Requirement: Could you transcribe exactly the lines below, from the line with "With V1Y+L31F+F40Y applied" through the line with "S37T, with no", and nothing else, leaving out the pictures?

Given entries:
++++++++++++++++++++

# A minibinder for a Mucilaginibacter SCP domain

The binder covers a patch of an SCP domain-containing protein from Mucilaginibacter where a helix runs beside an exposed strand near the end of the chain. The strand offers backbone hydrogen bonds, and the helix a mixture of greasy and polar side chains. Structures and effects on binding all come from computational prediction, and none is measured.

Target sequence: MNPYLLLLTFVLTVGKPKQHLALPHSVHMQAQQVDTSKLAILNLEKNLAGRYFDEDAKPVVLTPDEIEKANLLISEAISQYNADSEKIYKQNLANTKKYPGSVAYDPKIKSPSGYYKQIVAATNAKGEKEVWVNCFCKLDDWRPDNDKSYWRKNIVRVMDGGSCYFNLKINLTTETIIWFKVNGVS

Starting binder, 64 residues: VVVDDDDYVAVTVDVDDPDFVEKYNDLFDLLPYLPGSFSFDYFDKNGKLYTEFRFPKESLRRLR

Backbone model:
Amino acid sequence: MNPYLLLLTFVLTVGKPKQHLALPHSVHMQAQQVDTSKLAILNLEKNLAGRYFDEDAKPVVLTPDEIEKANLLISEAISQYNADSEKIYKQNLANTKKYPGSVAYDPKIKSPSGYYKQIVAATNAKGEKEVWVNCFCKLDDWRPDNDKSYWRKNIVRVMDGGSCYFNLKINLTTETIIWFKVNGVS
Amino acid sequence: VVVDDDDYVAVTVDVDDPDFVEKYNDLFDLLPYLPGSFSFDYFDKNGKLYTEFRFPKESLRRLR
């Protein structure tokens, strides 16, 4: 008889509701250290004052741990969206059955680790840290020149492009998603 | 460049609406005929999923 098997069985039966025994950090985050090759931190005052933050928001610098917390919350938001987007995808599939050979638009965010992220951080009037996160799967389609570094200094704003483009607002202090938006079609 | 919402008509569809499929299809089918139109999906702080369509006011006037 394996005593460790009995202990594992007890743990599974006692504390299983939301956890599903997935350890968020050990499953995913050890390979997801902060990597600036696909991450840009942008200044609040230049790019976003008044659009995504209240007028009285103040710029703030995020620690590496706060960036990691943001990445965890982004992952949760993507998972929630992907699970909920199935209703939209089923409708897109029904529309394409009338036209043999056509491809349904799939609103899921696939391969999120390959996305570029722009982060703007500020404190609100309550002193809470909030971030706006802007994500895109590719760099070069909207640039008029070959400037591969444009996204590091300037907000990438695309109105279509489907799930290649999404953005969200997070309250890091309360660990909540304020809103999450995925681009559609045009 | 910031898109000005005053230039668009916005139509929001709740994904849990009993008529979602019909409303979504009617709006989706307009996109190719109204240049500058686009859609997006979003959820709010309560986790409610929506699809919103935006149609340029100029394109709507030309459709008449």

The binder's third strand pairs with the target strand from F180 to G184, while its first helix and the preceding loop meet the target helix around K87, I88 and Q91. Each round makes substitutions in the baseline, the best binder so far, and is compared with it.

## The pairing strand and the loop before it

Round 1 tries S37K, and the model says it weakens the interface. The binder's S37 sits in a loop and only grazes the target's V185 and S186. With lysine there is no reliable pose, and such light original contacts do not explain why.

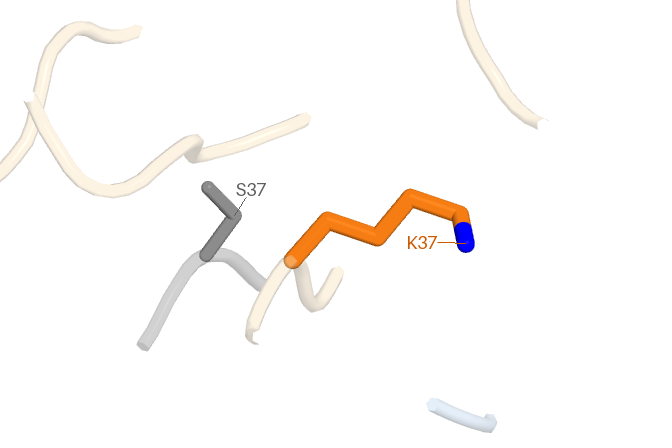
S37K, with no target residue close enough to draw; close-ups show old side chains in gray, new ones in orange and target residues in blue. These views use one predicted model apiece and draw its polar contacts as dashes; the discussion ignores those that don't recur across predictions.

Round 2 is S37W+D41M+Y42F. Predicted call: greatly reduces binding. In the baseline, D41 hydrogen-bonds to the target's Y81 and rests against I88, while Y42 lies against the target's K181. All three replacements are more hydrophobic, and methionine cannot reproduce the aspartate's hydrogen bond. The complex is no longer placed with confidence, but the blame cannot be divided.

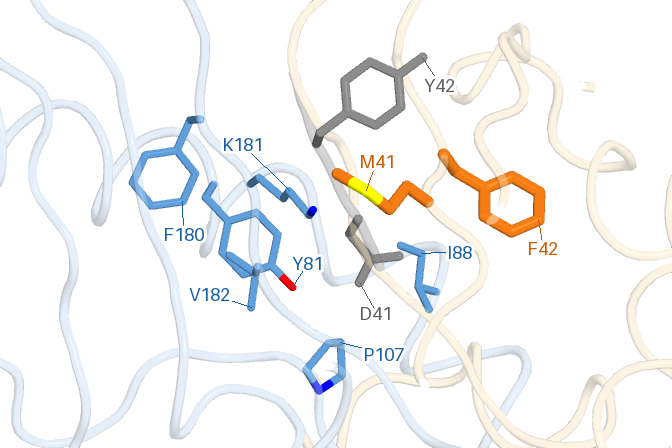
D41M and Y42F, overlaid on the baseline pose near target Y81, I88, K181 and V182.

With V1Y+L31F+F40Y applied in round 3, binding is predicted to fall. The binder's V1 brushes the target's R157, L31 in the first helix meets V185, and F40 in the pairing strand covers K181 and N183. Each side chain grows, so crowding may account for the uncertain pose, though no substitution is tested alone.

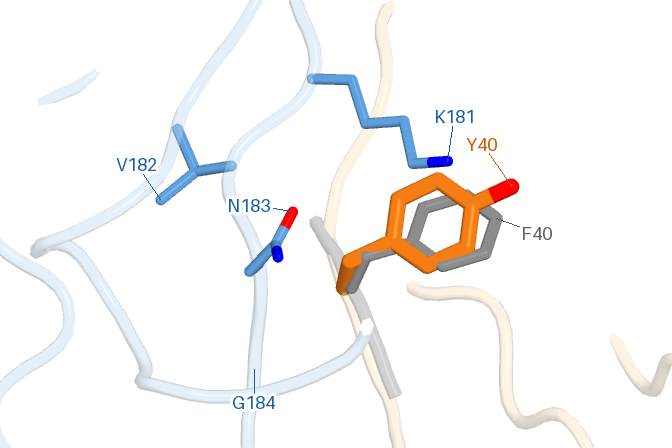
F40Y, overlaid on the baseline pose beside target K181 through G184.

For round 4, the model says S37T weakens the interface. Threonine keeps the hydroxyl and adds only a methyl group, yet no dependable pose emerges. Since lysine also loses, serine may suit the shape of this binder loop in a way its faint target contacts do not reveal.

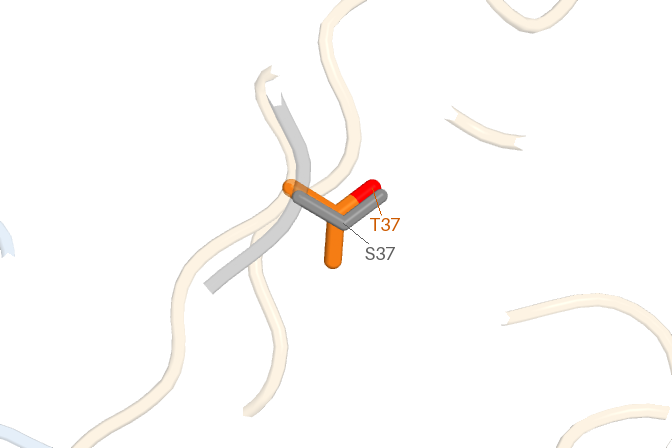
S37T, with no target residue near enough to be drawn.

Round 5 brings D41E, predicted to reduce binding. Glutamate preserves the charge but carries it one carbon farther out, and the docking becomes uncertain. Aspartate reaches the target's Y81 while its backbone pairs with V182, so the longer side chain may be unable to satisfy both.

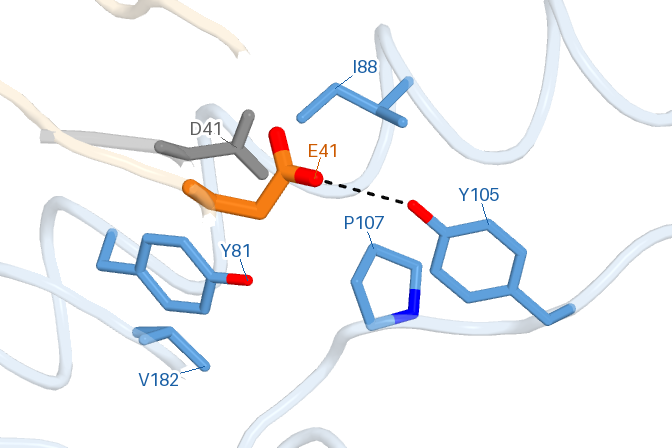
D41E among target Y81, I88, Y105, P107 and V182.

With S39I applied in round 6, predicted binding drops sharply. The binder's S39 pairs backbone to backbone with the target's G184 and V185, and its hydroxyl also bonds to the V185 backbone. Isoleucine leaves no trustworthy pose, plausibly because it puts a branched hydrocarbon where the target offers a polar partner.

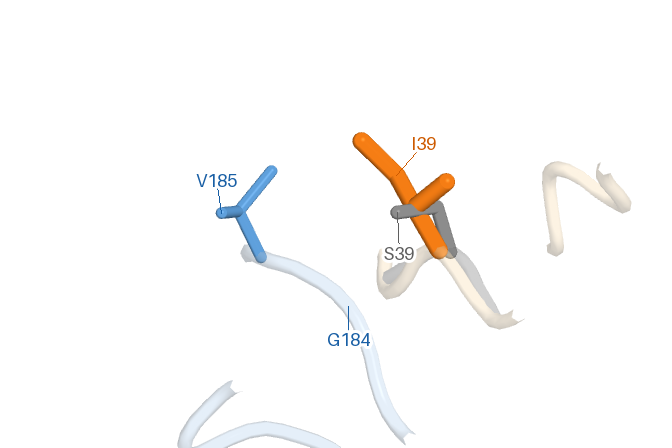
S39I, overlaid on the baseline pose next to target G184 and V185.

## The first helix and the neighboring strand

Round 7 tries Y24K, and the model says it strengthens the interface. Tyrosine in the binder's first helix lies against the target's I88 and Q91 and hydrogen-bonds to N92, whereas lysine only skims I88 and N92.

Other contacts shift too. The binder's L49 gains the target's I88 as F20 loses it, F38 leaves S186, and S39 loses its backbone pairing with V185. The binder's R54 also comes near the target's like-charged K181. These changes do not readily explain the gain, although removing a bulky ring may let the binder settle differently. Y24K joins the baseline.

++++++++++++++++++++

Response for this exercise:
With V1Y+L31F+F40Y applied in round 3, binding is predicted to fall. The binder's V1 brushes the target's R157, L31 in the first helix meets V185, and F40 in the pairing strand covers K181 and N183. Each side chain grows, so crowding may account for the uncertain pose, though no substitution is tested alone.

F40Y, overlaid on the baseline pose beside target K181 through G184.

For round 4, the model says S37T weakens the interface. Threonine keeps the hydroxyl and adds only a methyl group, yet no dependable pose emerges. Since lysine also loses, serine may suit the shape of this binder loop in a way its faint target contacts do not reveal.

S37T, with no target residue near enough to be drawn.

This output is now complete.